After parsing the body, wraps it innermost-first with one
'match __pat_N with PAT -> ...' per tuple-param. The user-visible
result is a (:fun (params...) body) where params are all simple
names but the body destructures.

Also retroactively simplifies Hashtbl.keys/values from
'fun pair -> match pair with (k, _) -> k' to plain
'fun (k, _) -> k', closing the iteration-99 workaround.

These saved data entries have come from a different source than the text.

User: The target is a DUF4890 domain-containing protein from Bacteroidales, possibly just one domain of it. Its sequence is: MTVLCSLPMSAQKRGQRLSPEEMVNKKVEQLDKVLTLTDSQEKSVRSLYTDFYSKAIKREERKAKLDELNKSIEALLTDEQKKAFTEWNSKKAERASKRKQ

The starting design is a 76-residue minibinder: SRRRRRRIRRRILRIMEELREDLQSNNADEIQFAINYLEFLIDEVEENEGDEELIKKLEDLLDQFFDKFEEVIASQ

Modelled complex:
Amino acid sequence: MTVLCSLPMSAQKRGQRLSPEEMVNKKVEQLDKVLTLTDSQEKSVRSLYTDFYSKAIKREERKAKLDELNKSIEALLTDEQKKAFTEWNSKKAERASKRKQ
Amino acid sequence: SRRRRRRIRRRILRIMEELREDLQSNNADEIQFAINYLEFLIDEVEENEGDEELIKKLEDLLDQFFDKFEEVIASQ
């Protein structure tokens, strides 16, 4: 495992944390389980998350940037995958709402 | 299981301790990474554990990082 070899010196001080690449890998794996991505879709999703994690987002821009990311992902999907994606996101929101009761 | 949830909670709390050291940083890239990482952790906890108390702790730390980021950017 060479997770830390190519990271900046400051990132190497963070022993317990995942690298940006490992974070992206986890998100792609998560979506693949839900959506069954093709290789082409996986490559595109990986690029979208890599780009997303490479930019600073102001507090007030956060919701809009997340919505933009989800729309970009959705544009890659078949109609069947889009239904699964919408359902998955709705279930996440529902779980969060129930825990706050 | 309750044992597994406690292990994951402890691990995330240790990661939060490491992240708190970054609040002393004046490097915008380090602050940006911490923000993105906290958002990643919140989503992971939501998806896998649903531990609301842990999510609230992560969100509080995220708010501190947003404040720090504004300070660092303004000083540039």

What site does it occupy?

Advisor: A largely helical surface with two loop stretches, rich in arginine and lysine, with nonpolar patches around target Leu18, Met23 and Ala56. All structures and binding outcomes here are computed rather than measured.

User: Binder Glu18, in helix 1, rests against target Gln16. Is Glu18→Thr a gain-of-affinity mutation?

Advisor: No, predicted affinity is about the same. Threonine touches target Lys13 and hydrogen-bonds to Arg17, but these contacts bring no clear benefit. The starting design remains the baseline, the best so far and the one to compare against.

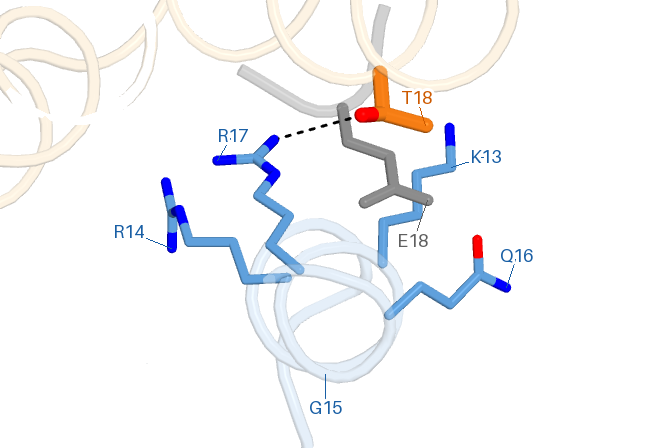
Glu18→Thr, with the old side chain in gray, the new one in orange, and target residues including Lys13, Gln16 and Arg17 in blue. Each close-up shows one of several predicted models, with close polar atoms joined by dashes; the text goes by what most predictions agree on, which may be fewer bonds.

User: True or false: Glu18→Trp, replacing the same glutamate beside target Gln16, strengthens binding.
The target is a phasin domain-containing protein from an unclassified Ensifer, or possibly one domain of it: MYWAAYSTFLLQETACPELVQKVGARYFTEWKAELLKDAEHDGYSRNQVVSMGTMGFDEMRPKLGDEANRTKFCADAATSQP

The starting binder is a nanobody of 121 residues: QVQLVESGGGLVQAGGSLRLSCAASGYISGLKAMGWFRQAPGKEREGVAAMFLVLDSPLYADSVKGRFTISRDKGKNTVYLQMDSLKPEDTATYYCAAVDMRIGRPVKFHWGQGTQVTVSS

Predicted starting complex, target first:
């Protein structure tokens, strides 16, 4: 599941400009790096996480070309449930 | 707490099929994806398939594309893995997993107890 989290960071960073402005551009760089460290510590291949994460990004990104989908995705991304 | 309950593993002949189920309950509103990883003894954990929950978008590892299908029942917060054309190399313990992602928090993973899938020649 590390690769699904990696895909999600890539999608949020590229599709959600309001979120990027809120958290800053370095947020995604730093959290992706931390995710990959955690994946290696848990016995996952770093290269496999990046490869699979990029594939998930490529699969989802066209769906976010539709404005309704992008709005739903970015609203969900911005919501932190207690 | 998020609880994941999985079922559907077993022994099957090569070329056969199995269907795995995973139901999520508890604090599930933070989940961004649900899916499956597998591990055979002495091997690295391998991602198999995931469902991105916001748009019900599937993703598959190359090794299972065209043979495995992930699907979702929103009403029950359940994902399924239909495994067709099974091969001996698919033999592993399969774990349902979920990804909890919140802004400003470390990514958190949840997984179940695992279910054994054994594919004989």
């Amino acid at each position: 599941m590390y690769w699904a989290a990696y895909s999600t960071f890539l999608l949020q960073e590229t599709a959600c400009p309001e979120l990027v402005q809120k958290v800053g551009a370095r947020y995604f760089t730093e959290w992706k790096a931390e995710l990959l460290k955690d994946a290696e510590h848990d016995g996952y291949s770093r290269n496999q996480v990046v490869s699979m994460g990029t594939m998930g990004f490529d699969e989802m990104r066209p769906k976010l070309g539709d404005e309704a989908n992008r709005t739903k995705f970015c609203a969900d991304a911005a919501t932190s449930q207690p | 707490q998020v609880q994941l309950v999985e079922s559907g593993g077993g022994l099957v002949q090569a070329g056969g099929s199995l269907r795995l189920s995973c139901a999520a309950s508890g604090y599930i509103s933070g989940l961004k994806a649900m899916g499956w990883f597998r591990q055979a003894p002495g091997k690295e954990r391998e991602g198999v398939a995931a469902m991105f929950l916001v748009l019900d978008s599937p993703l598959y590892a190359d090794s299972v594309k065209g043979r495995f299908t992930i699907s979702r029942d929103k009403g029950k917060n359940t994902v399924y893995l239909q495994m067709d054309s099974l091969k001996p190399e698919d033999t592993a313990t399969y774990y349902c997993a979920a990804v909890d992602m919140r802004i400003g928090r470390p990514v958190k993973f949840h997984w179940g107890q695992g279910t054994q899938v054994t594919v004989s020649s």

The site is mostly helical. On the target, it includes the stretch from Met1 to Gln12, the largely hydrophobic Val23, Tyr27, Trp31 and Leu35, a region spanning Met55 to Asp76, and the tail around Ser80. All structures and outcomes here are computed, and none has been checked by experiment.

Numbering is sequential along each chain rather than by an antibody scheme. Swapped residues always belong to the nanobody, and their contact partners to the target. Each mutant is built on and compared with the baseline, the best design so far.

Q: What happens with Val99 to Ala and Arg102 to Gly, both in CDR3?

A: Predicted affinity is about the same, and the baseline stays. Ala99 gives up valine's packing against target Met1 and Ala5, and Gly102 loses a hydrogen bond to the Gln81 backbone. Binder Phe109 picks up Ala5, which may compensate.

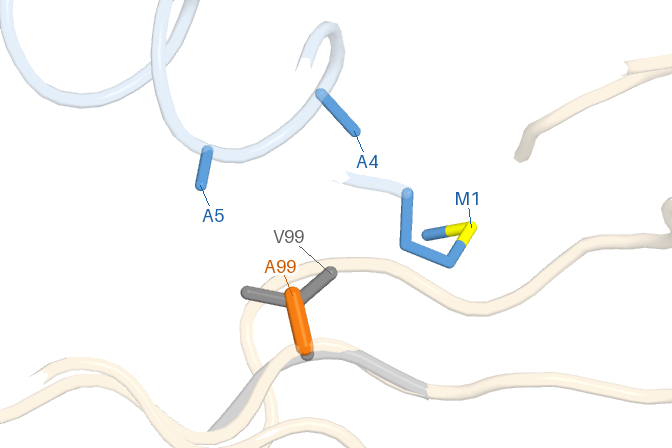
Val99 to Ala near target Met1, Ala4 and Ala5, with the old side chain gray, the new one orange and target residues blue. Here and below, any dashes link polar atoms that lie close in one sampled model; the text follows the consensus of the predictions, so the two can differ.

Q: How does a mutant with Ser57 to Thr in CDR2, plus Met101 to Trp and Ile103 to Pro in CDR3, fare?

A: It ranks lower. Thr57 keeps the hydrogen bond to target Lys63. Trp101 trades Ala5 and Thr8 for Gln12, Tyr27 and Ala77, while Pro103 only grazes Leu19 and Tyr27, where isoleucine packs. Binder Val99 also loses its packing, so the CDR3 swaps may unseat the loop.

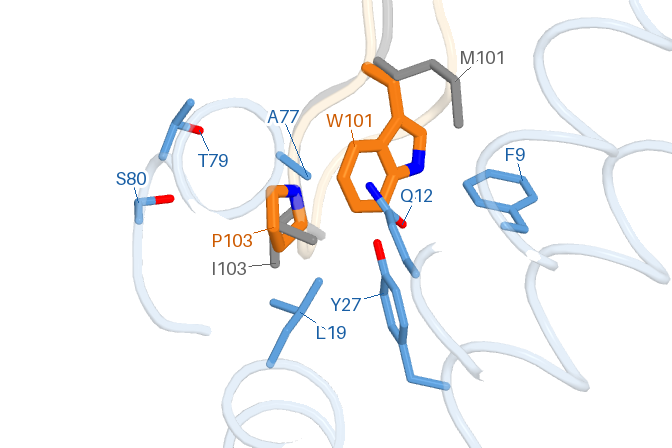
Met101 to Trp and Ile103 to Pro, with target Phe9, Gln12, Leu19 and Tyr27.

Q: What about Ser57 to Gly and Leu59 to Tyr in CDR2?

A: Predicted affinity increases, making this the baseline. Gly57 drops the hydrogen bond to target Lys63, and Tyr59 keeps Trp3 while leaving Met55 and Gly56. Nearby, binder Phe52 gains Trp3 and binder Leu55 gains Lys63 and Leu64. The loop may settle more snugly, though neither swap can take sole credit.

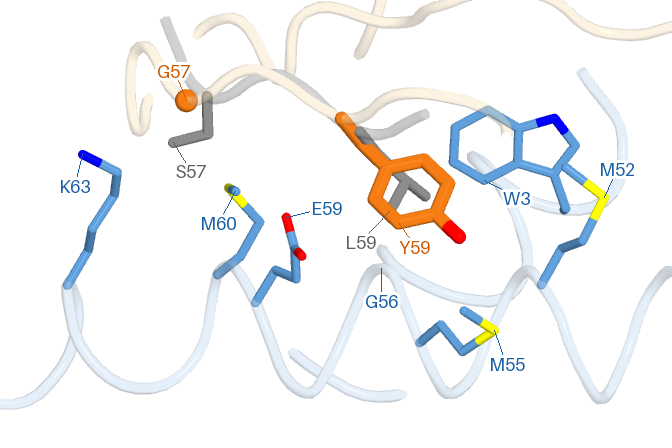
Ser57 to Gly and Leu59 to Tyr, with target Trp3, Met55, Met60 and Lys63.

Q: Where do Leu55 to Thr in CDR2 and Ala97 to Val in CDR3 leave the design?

  (fun (a, b) -> a + b) (3, 7)              = 10
  List.map (fun (a, b) -> a * b)
           [(1, 2); (3, 4); (5, 6)]         = [2; 12; 30]
  List.map (fun (k, _) -> k)
           [("a", 1); ("b", 2)]              = ["a"; "b"]
  (fun a (b, c) d -> a + b + c + d) 1 (2, 3) 4 = 10
2026-05-09 04:25:18 +00:00
8ca3ef342d ocaml: phase 6 Random module (deterministic LCG) (+4 tests, 549 total)
Some checks failed
Test, Build, and Deploy / test-build-deploy (push) Failing after 48s
Linear-congruential PRNG with mutable seed (_state ref). API:

  init s        seed the PRNG
  self_init ()  default seed (1)
  int bound     0 <= n < bound
  bool ()       fair coin
  float bound   uniform in [0, bound)
  bits ()       30 bits

Stepping rule:
  state := (state * 1103515245 + 12345) mod 2147483647
  result := |state| mod bound

Same seed reproduces the same sequence. Real OCaml's Random uses
Lagged Fibonacci; ours is simpler but adequate for shuffles and
Monte Carlo demos in baseline programs.

  Random.init 42; Random.int 100  = 48
  Random.init 1;  Random.int 10   = 0
2026-05-09 04:12:16 +00:00
41190c6d23 ocaml: phase 6 Hashtbl.keys/values/bindings/remove/clear (+4 tests, 545 total)
Some checks failed
Test, Build, and Deploy / test-build-deploy (push) Failing after 23s
Two new host primitives:
  _hashtbl_remove t k   -> dissoc the key from the underlying dict
  _hashtbl_clear  t     -> reset the cell to {}

Eight new OCaml-syntax helpers in runtime.sx Hashtbl module:
  bindings t            = _hashtbl_to_list t
  keys t                = List.map (fun (k, _) -> k) (...)
  values t              = List.map (fun (_, v) -> v) (...)
  to_seq t              = bindings t
  to_seq_keys / to_seq_values
  remove / clear / reset

The keys/values implementations use a 'fun pair -> match pair with
(k, _) -> k' indirection because parse-fun does not currently allow
tuple patterns directly on parameters. Same restriction we worked
around in iteration 98's let-pattern desugaring.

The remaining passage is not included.